2010-7-112010 済州島トライアスロン完走記kanreki

 レースから5日後、掃除の仕事をしながら翌日からの三連休の過ごしかたで困っていました。「練習」の二文字が削除されてしまうと「する」ことがなくなってしまうのです。この一年間、アイアンマンを中心に生活を組み立ててきました。こんな生活は「無意味」と思った日々もあります。

 アイアンマンでの年代別カテゴリーはM70−74になります。日本に、このカテゴリーの現役選手は何人いるのだろうとしばしば考えます。今年のジャパンにエントリーしていたのは5名、チェジュに出場したのは3名、昨年のジャパンではM70−74の完走者は0(ゼロ)でした。名前が思いうかぶ数名の有名選手もいるのですが、現役を続けているかどうかを知りません。恐らく10名、いや20名?
 こんな生活を続けるのは大変なことなのです。肉体的にも精神的にも経済的にも、若い選手たちには家族的にも障害があるのです。

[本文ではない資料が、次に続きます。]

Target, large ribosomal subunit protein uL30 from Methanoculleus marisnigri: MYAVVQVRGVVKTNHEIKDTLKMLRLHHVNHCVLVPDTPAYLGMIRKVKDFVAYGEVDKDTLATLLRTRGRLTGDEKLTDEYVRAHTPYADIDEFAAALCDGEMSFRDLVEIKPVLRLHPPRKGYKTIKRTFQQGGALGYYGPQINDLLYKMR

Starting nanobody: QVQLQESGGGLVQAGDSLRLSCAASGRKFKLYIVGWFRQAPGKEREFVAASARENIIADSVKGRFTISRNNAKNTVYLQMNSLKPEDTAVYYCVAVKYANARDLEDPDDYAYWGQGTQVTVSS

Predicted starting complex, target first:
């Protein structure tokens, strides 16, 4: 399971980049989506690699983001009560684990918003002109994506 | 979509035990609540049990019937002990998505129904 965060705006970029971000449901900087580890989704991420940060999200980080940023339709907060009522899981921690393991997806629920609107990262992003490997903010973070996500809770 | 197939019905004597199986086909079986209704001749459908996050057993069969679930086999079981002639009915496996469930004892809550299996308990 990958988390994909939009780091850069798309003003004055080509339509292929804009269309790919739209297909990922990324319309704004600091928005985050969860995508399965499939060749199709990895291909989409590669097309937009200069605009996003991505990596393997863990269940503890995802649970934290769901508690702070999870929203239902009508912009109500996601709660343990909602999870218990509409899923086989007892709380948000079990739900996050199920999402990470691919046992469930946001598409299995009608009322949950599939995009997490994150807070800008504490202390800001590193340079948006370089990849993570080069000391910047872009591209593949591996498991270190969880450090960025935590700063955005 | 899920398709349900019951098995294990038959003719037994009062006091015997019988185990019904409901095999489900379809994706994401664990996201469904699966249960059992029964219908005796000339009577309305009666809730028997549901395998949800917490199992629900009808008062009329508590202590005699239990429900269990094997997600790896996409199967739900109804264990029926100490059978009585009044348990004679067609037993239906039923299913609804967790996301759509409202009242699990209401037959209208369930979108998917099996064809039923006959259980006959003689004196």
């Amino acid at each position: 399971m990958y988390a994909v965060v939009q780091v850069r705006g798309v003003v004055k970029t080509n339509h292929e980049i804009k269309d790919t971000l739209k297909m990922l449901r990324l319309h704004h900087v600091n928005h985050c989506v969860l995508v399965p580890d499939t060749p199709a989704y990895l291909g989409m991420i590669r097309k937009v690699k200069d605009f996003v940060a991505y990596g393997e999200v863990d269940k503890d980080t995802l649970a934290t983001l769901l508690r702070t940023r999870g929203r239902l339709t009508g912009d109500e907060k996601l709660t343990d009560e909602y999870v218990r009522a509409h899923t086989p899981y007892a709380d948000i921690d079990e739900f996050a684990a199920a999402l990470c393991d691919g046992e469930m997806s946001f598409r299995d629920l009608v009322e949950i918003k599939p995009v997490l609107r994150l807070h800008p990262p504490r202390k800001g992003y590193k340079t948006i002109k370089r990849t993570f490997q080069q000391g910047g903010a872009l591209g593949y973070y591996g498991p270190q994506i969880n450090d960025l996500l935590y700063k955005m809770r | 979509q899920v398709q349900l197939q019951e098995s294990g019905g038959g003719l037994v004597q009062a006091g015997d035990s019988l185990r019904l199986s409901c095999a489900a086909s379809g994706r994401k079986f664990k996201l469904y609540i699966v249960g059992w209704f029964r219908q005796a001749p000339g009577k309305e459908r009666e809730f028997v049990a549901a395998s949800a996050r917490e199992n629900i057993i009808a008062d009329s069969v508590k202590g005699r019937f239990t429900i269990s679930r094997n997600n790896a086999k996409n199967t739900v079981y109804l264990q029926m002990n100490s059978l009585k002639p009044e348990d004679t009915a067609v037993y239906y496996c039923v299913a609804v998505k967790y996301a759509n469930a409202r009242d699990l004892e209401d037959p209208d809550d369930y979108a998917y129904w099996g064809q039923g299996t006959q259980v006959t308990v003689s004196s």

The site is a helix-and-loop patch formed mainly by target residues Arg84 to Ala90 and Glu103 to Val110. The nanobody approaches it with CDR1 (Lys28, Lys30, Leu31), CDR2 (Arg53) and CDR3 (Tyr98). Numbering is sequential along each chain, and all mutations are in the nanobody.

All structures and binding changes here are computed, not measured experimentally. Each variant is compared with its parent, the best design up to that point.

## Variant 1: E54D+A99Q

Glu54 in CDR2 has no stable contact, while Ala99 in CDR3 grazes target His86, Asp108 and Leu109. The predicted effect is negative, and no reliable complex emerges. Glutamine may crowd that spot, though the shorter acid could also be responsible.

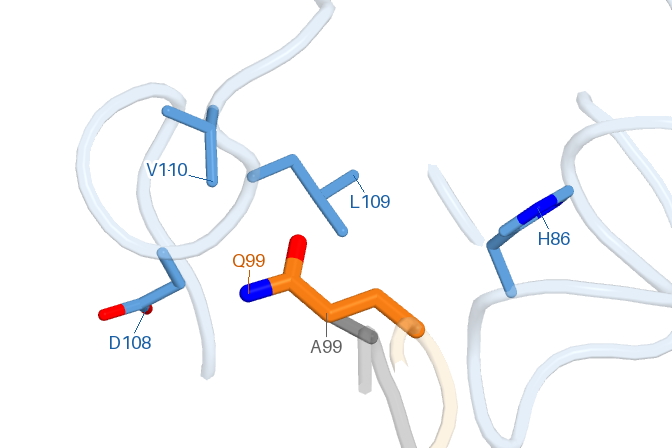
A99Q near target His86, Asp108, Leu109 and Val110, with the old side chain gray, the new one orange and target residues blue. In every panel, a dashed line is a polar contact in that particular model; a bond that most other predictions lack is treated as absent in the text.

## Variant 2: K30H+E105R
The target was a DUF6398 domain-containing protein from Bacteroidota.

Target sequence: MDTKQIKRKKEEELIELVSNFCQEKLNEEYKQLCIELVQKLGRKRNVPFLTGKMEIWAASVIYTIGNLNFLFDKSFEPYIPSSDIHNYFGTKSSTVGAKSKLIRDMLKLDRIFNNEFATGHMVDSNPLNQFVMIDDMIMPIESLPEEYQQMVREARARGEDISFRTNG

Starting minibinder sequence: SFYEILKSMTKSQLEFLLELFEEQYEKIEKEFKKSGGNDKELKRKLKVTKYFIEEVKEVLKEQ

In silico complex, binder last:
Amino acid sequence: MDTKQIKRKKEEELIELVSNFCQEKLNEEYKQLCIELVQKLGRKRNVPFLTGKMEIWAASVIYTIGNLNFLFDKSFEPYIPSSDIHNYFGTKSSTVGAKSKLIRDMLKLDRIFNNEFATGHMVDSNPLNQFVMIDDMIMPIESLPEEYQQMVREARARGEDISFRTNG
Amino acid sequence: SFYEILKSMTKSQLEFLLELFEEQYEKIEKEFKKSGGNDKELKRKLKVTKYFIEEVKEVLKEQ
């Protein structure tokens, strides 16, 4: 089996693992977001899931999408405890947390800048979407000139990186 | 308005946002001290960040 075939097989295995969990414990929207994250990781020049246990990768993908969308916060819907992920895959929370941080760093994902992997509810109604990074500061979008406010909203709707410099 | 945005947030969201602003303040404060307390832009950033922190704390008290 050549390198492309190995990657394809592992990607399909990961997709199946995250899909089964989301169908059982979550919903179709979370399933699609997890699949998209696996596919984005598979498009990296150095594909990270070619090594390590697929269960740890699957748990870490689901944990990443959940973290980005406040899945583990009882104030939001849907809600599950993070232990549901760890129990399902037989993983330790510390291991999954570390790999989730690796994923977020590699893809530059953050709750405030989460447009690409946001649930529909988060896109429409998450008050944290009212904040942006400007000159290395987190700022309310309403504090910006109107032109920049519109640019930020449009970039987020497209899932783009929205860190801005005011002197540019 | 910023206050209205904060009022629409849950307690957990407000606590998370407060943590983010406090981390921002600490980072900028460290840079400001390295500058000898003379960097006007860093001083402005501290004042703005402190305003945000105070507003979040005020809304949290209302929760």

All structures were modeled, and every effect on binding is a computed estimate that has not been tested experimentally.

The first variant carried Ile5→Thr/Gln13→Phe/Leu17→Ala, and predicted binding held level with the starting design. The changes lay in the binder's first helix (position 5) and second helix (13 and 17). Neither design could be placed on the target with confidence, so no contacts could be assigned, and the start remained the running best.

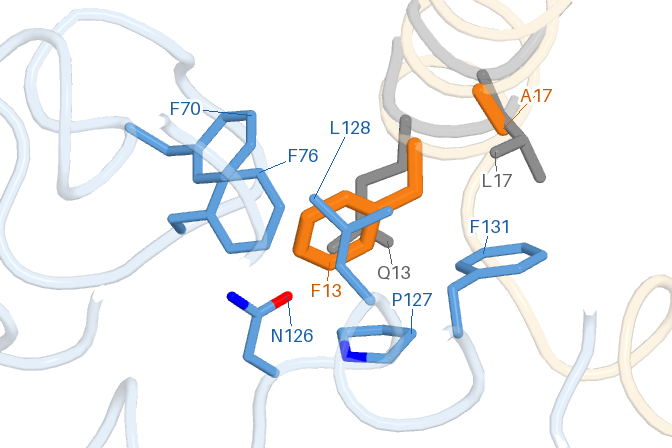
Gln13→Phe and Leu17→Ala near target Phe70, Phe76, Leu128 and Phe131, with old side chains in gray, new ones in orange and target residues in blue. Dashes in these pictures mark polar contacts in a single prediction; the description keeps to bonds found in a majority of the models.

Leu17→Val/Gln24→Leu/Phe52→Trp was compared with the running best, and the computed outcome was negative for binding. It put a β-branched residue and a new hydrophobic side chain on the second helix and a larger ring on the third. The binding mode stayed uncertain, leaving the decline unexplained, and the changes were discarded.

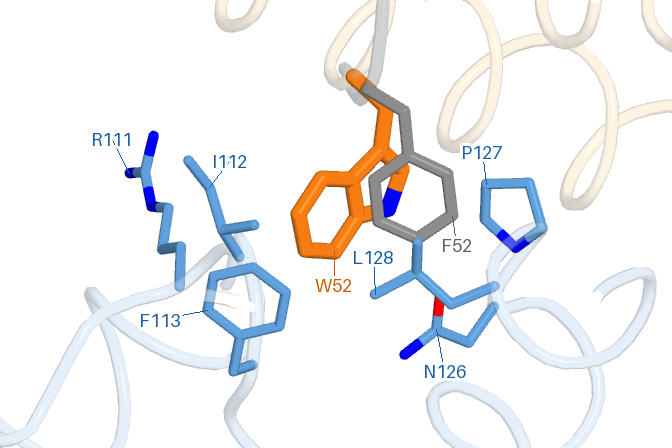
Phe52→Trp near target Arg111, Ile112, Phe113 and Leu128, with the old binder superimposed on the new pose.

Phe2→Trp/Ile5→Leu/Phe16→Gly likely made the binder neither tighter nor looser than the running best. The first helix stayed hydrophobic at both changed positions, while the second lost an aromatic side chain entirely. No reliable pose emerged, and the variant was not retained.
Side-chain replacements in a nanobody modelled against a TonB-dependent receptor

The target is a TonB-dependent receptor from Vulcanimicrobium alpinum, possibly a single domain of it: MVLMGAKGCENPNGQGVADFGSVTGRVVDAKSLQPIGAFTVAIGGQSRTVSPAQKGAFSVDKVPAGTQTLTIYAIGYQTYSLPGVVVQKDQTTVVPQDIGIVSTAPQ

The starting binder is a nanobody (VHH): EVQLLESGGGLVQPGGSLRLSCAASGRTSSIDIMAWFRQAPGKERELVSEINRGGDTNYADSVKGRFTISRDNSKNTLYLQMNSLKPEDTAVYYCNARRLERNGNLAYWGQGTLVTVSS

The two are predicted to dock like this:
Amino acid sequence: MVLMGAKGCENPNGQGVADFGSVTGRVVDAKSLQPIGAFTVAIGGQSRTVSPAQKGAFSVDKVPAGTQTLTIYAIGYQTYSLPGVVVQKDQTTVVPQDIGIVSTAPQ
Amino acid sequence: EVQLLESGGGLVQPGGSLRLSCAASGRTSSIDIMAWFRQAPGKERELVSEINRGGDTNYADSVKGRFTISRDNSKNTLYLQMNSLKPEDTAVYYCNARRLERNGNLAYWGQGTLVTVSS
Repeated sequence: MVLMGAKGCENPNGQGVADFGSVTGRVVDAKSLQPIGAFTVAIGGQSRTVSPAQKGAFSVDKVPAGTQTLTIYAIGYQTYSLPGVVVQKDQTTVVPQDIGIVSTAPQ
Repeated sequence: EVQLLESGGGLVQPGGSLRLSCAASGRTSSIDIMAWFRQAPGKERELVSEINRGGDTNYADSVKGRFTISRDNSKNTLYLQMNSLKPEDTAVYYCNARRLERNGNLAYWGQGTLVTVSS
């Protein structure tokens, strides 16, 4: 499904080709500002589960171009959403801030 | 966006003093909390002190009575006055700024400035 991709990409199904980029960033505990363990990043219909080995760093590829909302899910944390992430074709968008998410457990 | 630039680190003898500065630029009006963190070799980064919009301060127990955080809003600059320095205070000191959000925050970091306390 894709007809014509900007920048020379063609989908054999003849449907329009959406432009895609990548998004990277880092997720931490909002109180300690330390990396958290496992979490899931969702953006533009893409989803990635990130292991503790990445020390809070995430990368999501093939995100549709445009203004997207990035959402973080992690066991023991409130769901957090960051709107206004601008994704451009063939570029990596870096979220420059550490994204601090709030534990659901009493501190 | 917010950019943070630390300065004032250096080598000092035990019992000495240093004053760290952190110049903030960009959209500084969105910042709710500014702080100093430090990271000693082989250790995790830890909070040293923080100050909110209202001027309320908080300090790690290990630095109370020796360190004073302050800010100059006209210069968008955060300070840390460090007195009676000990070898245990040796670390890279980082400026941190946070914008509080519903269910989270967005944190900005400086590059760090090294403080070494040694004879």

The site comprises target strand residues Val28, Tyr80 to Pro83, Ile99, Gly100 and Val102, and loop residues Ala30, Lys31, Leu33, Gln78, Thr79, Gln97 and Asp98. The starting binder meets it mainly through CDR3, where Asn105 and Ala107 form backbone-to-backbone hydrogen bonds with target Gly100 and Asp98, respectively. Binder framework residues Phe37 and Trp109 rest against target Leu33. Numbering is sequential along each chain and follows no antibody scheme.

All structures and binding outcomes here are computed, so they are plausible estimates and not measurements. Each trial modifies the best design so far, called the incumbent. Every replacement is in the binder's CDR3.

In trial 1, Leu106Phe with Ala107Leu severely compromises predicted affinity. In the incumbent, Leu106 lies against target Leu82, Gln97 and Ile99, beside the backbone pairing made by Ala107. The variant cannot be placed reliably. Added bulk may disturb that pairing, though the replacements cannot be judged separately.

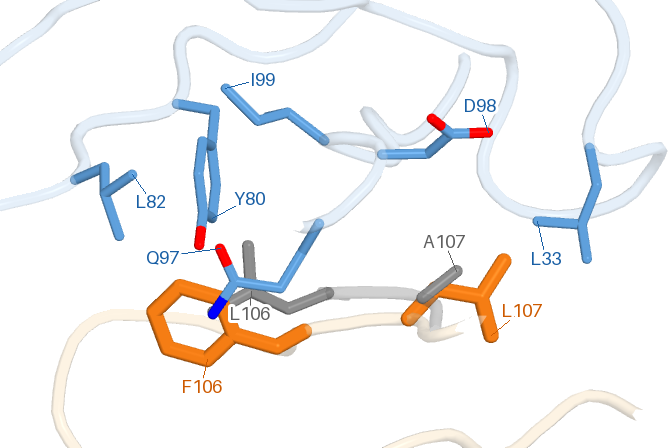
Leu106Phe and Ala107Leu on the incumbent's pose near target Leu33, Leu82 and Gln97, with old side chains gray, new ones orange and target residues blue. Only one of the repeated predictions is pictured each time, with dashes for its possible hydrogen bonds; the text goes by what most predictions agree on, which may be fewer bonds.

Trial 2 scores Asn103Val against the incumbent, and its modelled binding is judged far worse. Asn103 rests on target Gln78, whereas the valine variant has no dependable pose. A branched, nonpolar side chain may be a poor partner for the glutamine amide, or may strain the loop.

 とにかく海外のレースに出場するのはバイクを携行しなければならないので面倒です。昨今のように航空機に持ち込める荷物の重量と容積が制限されるとそれをすり抜けることが難しいのです。

 吉祥寺からリムジンバス、羽田からソウル乗換えで済州島へ。家を出たのは6時半、済州島に着いたのは20時半。成田−済州島直行便の所要時間は2時間弱です。諸悪の根源?は、韓国のスターのファンミーティングがレース前日に済州島で開催されて日本からおばさまがた?が2千人も直行便とチャーター便を専有してしまったからです。がんばれ、日本男児!

 泊まったのはコンドミニアム4名ひと部屋です。女王様がベッド、奴隷3名は床にピンクのふとんを敷いて寝るのです。台所はあります。電子レンジはありません。

 レース前日の朝食は食堂で鮑入りのおかゆを食べました。朝方、試泳に行きました。うねりがあって沖にあるブイが見えにくいのでレースでは苦労しそうです。レジストレーション、EXPO(売店)をひやかして、日本語の説明会へ。雨が降り始めました。
 前日のゴール付近とゴールのシミュレーションです。レース当日のゴールは22時少し前で真っ暗でした。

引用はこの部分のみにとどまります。